Church of Saint James the Great (Kostel svatého Jakuba) is a church in Beroun in the Central Bohemian Region of the Czech Republic. It is dedicated to Saint James the Great. It is situated in the middle of the square Seydlovo náměstí. It has a Gothic core, but after it was damaged by fires, it was rebuilt in the Baroque style. The church has been protected as a cultural monument since 1958.

==History==
It was built in the 13th century and until the sixteenth century, it was surrounded by a cemetery. The church survived several fires and was pillaged by the Swedes before the Treaty of Westphalia was signed. In the 17th century, a bell tower was added to the church on its southern side. In the year 1680, a plague pillar was erected in front of the entrance, as 341 citizens of the town – one half of its population – were killed by the disease.

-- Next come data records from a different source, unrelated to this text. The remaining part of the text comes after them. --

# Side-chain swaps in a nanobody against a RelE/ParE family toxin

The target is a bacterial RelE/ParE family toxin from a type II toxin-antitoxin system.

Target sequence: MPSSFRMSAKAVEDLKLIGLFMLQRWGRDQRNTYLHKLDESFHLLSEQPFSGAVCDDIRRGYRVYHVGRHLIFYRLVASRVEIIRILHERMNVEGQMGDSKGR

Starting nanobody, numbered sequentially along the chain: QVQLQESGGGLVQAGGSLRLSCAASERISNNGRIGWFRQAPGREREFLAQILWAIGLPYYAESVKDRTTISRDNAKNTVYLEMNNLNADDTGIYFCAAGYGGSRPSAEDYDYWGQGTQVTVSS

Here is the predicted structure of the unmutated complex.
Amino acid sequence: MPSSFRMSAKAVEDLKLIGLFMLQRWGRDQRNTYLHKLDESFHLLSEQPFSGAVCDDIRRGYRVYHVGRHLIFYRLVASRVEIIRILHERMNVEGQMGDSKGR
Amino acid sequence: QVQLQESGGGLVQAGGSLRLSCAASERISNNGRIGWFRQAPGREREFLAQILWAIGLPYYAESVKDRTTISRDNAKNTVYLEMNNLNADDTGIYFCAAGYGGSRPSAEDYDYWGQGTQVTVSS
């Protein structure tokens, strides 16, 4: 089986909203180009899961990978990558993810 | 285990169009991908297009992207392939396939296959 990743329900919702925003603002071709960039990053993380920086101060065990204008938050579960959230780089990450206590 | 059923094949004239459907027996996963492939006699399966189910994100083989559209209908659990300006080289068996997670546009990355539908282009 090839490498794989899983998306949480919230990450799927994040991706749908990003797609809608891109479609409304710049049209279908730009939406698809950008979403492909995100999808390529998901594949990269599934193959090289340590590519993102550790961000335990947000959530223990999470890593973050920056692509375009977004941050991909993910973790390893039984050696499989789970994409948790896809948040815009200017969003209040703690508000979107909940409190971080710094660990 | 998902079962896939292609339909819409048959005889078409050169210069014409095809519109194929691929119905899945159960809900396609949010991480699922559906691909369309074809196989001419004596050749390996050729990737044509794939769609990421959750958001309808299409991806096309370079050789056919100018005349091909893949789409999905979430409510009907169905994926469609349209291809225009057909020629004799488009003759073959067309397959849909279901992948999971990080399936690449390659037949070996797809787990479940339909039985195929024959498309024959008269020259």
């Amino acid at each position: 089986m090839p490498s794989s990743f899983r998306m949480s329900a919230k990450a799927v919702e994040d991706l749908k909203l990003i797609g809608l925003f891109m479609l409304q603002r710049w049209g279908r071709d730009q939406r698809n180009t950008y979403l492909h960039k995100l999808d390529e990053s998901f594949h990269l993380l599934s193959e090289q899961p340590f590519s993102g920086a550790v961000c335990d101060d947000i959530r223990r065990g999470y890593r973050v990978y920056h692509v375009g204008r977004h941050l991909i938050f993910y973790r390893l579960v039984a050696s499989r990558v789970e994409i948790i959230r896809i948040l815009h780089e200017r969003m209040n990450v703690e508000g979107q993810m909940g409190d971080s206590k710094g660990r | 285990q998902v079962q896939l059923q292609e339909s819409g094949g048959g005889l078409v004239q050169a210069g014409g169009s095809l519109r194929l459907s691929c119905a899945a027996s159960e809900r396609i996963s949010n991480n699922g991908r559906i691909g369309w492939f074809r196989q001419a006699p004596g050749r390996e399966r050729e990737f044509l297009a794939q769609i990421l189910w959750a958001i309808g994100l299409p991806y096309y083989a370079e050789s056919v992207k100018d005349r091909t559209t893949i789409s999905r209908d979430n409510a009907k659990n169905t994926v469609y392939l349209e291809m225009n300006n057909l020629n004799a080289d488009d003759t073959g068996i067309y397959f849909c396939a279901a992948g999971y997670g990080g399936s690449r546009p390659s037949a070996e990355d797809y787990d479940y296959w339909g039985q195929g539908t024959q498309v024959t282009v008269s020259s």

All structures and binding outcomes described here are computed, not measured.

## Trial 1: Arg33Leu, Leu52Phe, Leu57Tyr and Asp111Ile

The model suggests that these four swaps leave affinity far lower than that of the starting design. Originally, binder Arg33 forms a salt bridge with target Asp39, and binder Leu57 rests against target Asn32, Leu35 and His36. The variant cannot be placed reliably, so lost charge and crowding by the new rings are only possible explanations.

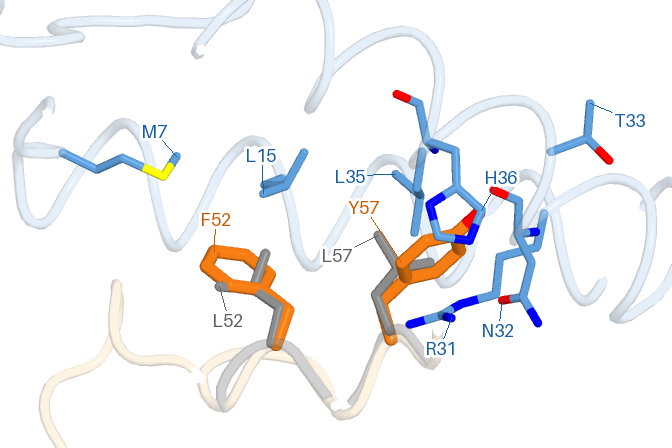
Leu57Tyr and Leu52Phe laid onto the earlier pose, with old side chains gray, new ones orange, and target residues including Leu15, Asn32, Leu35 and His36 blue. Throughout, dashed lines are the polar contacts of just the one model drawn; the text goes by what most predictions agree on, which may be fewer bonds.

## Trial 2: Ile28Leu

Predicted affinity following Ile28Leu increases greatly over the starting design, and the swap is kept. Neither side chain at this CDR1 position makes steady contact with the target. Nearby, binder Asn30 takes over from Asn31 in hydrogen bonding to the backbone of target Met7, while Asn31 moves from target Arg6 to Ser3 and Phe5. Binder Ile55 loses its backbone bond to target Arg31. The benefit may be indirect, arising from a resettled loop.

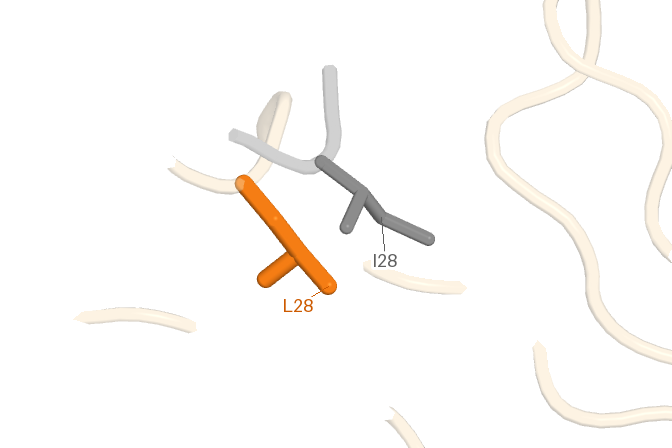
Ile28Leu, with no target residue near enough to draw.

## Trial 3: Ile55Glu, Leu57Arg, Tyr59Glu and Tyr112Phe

in 1903–1907, it was reconstructed by Josef Fanta.

==Interiors==
Most of the interior decorations of the church date back to the 18th century, which is also the date when the paintings of St. James the Great and St. John of Nepomuk (1744) were created by J. P. Molitor. Another of the paintings was created by the school of Anthony van Dyck and depicts the cross of Jesus. Other relics include the tin baptistry (1606) by Matěj Flamínek, the carved pulpit by Josef Šnábl and the plaque of the married couple bearing the name "Henich" from the revolutionary year of 1848.

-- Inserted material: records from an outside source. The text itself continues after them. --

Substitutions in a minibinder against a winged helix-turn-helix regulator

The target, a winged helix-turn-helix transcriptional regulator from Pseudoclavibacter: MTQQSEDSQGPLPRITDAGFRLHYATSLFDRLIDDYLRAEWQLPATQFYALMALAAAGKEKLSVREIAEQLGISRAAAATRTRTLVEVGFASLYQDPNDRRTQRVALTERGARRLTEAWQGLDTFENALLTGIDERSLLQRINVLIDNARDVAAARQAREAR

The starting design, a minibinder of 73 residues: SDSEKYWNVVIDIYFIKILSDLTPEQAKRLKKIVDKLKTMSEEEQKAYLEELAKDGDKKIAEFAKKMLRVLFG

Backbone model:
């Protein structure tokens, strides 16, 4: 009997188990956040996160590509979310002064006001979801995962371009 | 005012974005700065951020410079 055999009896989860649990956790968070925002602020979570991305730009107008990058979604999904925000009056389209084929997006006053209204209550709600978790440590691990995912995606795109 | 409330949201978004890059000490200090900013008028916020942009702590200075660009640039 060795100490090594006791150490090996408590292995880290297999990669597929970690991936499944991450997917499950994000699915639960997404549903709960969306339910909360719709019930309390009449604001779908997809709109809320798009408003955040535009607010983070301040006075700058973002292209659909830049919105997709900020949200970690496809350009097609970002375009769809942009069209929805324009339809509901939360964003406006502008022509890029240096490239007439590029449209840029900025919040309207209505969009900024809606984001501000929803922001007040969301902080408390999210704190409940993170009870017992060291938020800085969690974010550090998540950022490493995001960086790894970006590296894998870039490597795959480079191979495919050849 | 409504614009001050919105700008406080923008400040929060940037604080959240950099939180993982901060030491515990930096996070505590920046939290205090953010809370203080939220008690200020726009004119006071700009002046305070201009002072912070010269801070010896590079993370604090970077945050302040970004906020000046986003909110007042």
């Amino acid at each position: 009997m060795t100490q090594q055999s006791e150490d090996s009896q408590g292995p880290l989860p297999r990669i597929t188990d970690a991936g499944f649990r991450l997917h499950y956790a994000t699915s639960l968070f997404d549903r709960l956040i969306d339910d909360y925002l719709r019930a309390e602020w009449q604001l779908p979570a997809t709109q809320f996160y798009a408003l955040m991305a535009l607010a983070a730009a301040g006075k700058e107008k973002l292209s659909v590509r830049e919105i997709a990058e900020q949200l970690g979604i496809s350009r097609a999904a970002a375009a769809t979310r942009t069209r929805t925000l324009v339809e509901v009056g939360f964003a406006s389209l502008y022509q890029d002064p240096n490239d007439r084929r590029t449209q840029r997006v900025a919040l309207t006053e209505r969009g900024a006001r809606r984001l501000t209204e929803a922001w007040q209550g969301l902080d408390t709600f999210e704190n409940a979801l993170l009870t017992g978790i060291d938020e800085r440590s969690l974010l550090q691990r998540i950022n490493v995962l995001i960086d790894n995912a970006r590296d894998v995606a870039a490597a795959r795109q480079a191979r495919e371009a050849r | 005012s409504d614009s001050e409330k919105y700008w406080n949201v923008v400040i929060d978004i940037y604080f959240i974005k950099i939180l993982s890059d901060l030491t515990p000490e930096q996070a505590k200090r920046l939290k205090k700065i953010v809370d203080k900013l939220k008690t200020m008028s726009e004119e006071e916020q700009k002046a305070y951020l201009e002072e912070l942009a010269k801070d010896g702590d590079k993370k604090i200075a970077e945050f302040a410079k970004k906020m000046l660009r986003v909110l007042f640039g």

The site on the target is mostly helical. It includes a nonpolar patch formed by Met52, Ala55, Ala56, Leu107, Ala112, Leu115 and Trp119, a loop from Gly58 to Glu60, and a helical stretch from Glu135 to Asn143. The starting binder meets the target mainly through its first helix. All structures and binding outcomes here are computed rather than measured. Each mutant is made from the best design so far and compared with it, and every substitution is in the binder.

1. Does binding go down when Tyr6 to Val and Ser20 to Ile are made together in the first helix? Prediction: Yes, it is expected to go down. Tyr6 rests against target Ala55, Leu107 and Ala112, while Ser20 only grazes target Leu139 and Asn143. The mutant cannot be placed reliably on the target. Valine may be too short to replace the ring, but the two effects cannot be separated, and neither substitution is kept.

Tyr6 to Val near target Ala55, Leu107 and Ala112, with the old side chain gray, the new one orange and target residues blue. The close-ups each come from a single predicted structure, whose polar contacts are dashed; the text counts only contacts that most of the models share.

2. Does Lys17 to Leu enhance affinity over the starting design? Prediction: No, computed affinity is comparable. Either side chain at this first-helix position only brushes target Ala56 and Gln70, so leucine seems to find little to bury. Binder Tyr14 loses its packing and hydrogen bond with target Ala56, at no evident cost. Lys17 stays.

In 2000, four church bells were made for the church by Josef Manoušek. Each of the bells were named after Czech saints; Wenceslaus, Adalbert, Agnes and Ludmila. The financing came from sponsors and the citizens of the town themselves, who contributed to the fund-raising campaign. Four years later, the church was given a pipe organ from Beroun's former twin town Rijswijk in the Netherlands.